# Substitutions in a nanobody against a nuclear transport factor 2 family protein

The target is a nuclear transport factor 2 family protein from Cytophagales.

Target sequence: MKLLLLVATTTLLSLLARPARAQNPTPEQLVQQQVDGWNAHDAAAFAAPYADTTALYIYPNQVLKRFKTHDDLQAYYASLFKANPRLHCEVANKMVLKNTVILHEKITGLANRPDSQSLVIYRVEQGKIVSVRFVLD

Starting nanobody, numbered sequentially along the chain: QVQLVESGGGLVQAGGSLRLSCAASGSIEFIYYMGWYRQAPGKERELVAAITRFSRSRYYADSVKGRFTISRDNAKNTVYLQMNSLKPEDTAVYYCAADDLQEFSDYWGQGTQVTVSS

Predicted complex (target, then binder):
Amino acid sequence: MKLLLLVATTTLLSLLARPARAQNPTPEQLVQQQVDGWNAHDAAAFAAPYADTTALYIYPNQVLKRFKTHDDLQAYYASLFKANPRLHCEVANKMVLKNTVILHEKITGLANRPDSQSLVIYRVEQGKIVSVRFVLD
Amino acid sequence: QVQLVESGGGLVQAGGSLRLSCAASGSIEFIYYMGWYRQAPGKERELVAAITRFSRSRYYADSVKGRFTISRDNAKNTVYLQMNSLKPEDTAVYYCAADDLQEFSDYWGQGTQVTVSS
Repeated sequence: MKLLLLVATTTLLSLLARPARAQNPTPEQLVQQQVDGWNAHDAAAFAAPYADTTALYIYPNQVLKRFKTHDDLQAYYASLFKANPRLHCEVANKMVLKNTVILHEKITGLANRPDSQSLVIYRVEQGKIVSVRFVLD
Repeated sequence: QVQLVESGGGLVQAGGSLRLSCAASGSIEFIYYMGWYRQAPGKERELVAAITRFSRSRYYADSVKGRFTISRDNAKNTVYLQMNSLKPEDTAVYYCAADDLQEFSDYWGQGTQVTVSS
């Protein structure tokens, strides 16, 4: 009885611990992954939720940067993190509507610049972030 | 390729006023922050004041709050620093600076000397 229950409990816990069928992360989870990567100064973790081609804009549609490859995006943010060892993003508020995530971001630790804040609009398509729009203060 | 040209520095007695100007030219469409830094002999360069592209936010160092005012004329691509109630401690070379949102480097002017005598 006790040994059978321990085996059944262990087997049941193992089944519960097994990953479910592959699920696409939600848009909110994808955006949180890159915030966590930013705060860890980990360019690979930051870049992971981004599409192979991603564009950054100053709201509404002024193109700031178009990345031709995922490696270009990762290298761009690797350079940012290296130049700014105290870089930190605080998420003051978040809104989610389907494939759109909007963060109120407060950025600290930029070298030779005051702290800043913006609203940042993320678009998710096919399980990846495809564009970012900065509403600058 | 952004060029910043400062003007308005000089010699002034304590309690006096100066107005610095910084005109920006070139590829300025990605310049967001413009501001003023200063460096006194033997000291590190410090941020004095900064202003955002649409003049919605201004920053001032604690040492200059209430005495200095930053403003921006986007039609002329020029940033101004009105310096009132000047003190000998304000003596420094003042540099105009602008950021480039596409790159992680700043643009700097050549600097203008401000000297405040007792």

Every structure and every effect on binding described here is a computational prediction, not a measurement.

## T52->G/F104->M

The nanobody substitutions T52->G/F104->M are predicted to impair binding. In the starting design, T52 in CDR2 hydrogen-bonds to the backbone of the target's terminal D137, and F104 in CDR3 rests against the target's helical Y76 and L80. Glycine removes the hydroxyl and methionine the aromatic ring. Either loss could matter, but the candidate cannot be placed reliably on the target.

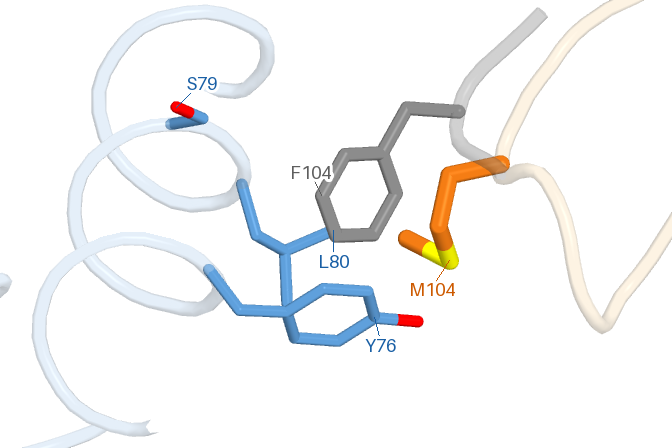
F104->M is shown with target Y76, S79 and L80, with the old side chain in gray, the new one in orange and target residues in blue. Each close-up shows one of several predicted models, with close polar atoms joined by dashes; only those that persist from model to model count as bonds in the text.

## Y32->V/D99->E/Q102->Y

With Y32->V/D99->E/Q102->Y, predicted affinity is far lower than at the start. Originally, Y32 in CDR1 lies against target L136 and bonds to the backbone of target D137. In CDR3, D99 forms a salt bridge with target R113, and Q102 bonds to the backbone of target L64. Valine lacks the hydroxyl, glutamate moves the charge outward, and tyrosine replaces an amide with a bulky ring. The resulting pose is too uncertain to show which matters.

....

| What is needed |
Look through the data above. Copy every line with the string "acid" in it.

| Expected answer |
Amino acid sequence: MKLLLLVATTTLLSLLARPARAQNPTPEQLVQQQVDGWNAHDAAAFAAPYADTTALYIYPNQVLKRFKTHDDLQAYYASLFKANPRLHCEVANKMVLKNTVILHEKITGLANRPDSQSLVIYRVEQGKIVSVRFVLD
Amino acid sequence: QVQLVESGGGLVQAGGSLRLSCAASGSIEFIYYMGWYRQAPGKERELVAAITRFSRSRYYADSVKGRFTISRDNAKNTVYLQMNSLKPEDTAVYYCAADDLQEFSDYWGQGTQVTVSS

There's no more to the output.